Раскачивает солдат гвоздь. Пальцами раскачивает — без клещей. За четыре военных года солдаты к любому делу привыкли, и гвоздь вытащить для них — тьфу!

Лежит на солдатской ладони гвоздь. Здоровенный гвоздь — богатырь. Дверь как прорубь теперь — ныряй!

— Жми, братва, на демобилизацию — вторая дверь от угла налево! — орет ефрейтор и тянет руку к погону.

«Неужели и он?» — думаю я, и в это время раздается:

— Товарищ ефрейтор, подойдите! — В дверном проеме, словно картина в раме, капитан стоит. В серых глазах лед. Солдаты смолкают. Ефрейтор трогает кончиком языка усики, словно проверяет, на месте ли они, и спрашивает, сделав невинное лицо:

— Это вы мне?

— Вам, вам, товарищ ефрейтор!

— А я, между прочим, уже не ефрейтор. Я просто Зыбин Алексей Андреевич, одна тысяча девятьсот двадцать второго года рождения. Десять минут назад, товарищ капитан, я еще подчинялся вам, а теперь — нет…
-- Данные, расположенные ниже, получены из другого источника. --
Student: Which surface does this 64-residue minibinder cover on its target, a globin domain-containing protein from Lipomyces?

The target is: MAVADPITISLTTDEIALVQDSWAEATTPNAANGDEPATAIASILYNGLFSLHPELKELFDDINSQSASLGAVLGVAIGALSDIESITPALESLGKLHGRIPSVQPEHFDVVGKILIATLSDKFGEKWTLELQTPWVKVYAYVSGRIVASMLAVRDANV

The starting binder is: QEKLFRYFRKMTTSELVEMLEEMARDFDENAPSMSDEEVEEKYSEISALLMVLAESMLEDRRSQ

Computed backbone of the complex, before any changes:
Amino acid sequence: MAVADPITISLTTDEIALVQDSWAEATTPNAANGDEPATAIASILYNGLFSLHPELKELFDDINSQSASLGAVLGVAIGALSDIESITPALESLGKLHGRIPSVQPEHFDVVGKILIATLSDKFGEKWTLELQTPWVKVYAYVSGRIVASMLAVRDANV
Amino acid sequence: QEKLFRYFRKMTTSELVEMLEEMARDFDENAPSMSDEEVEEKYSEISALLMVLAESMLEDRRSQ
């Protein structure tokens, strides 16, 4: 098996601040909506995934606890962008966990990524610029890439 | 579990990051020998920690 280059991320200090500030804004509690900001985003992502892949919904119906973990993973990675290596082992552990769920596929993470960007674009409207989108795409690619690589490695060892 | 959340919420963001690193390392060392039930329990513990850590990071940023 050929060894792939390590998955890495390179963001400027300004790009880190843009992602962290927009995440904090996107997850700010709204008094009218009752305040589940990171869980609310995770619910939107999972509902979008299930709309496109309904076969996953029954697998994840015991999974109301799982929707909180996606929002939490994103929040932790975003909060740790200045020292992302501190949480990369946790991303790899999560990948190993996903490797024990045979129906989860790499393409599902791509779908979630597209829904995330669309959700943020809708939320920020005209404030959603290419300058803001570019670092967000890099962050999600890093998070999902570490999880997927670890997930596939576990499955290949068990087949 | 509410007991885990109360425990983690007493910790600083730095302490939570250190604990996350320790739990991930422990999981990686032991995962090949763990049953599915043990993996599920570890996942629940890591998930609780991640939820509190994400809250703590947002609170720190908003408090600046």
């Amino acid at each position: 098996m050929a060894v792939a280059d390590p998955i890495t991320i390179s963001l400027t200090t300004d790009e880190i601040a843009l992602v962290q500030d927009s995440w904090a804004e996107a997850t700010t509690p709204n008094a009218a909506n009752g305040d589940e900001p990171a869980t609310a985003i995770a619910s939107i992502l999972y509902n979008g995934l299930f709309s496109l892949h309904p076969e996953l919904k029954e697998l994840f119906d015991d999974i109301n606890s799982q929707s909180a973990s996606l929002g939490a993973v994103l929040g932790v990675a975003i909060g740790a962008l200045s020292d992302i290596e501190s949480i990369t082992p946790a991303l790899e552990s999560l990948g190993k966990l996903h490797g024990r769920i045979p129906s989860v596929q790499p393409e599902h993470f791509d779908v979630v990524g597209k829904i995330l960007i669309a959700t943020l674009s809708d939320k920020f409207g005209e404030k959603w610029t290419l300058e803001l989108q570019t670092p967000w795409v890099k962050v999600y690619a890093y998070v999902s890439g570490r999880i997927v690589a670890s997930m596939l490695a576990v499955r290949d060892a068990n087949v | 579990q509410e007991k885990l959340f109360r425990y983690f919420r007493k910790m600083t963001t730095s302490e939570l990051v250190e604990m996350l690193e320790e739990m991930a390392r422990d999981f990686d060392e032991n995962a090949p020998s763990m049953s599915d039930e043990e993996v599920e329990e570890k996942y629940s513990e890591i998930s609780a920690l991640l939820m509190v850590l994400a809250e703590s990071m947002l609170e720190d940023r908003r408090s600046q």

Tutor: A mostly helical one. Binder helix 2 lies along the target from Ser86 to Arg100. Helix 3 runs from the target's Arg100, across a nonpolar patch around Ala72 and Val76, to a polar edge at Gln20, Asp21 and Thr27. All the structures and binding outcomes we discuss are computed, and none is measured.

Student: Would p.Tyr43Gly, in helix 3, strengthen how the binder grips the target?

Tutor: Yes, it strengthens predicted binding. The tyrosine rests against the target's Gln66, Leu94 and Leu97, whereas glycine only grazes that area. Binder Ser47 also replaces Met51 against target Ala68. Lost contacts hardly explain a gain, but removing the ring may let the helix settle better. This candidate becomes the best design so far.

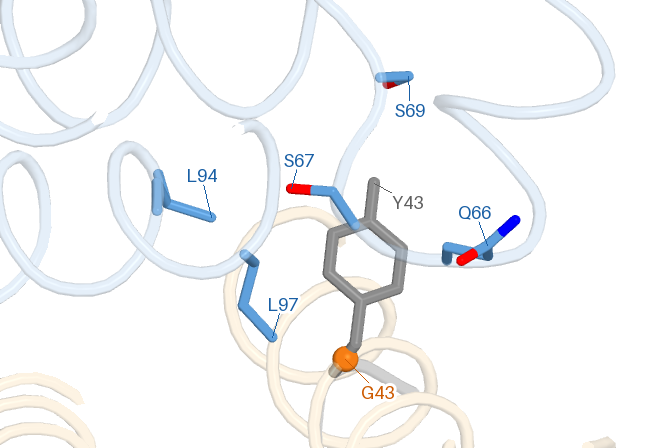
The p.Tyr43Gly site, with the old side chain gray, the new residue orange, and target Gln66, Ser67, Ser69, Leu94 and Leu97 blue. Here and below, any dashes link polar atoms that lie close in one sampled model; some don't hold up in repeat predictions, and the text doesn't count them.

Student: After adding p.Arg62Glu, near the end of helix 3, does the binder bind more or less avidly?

«Силен, — думаю, — словно гранатой жахнул».

У капитана по скулам румянец потек, он что-то сказать хочет, но что скажешь, когда ефрейтор кругом прав, когда он уже не ефрейтор, а просто Зыбин Алексей Андреевич, одна тысяча девятьсот двадцать второго года рождения. На солдат взглядываю: кое-кто одобряет ефрейтора, а кое-кто нет. Я не то чтобы одобряю, но и не осуждаю. Свои погоны я сниму, и сниму аккуратно, пыль обдую. Пускай на память остаются. Тем более что один погон, левый, у меня особенный. Малиновый кант на нем пулей порван. Погон у меня приподнимается, когда я плечом шевелю. Вот по нему и шуранула пуля. Если бы немец чуть ниже взял, то амба бы мне.

— Всего вам хорошего, товарищ капитан! — говорит ефрейтор. Нормально говорит, без подначки. — И вам, братва, всего наилучшего! — Ефрейтор делает ручкой и идет вразвалочку к воротам — сват королю, брат министру.
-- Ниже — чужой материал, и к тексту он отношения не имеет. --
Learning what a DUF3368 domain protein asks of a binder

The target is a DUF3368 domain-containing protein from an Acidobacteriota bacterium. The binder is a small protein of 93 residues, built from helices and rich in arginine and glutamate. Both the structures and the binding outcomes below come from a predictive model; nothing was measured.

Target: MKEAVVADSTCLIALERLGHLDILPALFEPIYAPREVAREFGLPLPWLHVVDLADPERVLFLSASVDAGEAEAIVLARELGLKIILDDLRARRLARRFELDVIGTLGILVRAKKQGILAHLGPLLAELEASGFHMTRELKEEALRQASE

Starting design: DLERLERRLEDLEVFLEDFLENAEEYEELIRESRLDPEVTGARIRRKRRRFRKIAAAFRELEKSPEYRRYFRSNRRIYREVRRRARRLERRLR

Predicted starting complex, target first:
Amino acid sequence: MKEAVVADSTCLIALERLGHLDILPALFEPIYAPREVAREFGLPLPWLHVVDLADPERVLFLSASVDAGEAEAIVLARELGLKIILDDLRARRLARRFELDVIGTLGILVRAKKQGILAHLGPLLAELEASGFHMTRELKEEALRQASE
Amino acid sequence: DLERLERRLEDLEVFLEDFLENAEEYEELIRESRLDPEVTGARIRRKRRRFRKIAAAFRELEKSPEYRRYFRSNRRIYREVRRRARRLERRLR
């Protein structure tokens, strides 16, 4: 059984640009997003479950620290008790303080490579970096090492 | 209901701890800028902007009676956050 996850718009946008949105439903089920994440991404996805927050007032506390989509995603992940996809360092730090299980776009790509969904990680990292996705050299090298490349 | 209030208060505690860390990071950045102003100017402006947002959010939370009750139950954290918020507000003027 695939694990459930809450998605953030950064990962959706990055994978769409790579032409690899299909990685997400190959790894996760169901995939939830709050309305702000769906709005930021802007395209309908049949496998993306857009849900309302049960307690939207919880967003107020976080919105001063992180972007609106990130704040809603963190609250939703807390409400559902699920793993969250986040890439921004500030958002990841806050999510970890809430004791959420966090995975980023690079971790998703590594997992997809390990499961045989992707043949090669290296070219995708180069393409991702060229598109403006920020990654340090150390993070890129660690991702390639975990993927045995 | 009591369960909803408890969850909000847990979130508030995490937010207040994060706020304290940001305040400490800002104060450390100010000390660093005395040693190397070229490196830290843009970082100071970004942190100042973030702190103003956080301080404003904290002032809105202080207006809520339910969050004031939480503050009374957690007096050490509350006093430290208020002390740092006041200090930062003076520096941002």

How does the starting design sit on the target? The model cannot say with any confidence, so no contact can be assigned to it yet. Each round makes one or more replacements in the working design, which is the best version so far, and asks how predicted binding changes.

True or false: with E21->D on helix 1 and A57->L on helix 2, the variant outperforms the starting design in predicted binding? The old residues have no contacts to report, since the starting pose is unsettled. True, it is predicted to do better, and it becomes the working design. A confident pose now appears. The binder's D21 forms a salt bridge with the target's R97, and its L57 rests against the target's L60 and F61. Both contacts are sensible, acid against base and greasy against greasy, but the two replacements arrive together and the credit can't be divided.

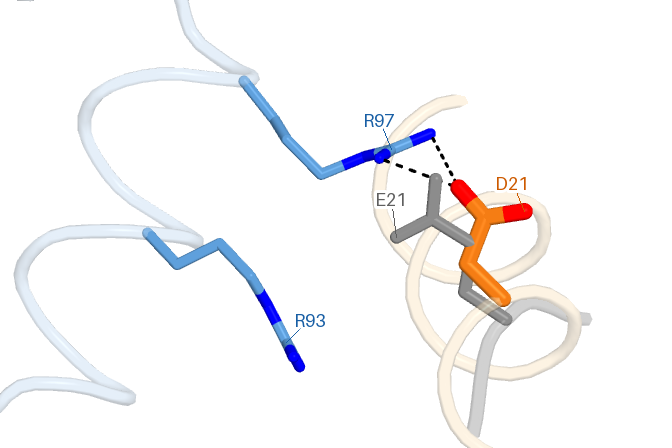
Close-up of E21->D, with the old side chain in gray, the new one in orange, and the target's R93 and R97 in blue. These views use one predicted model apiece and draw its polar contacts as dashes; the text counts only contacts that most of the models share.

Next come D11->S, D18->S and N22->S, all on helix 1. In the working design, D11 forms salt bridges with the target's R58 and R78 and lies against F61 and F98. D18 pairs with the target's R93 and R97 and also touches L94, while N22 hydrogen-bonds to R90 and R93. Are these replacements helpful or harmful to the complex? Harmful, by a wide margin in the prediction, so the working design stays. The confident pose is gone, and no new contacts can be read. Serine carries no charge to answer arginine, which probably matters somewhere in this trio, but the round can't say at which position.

Капитан исчезает, а солдаты колготню начинают. Одни осуждают ефрейтора, другие возражают:

— Чего там? Правильно врезал. Может, у него война в самых печенках сидит.

Ну и состояние! Одной ногой дома, в Москве, другой — в прежней жизни, в армии. Утром прогнешься и долго не можешь сообразить, где ты. Лежишь с открытыми глазами и ждешь: сейчас проскрипят сапоги и дневальный крикнет:

— Подъем!

Пока на мне военная одежда: сапоги, гимнастерка, галифе, шинель, шапка-ушанка. Но скоро шинель побоку — мне уже пальто шьется. Вернее, перешивается. После дяди-ополченца, старого холостяка, отличное пальто осталось: коричневый драп высшего качества. Катюша, соседка, уже третий день трудится. Придет с работы и до самой ночи порет, кроит, пьет. Мне слышно, как стучит ее швейная машинка. Есть в этом стуке что-то от автоматных очередей. Впрочем, это, может, только кажется мне. Я теперь любой звук сравниваю то с выстрелами, то со взрывами, то с лязгом танковых гусениц — короче говоря, с тем, что издает война.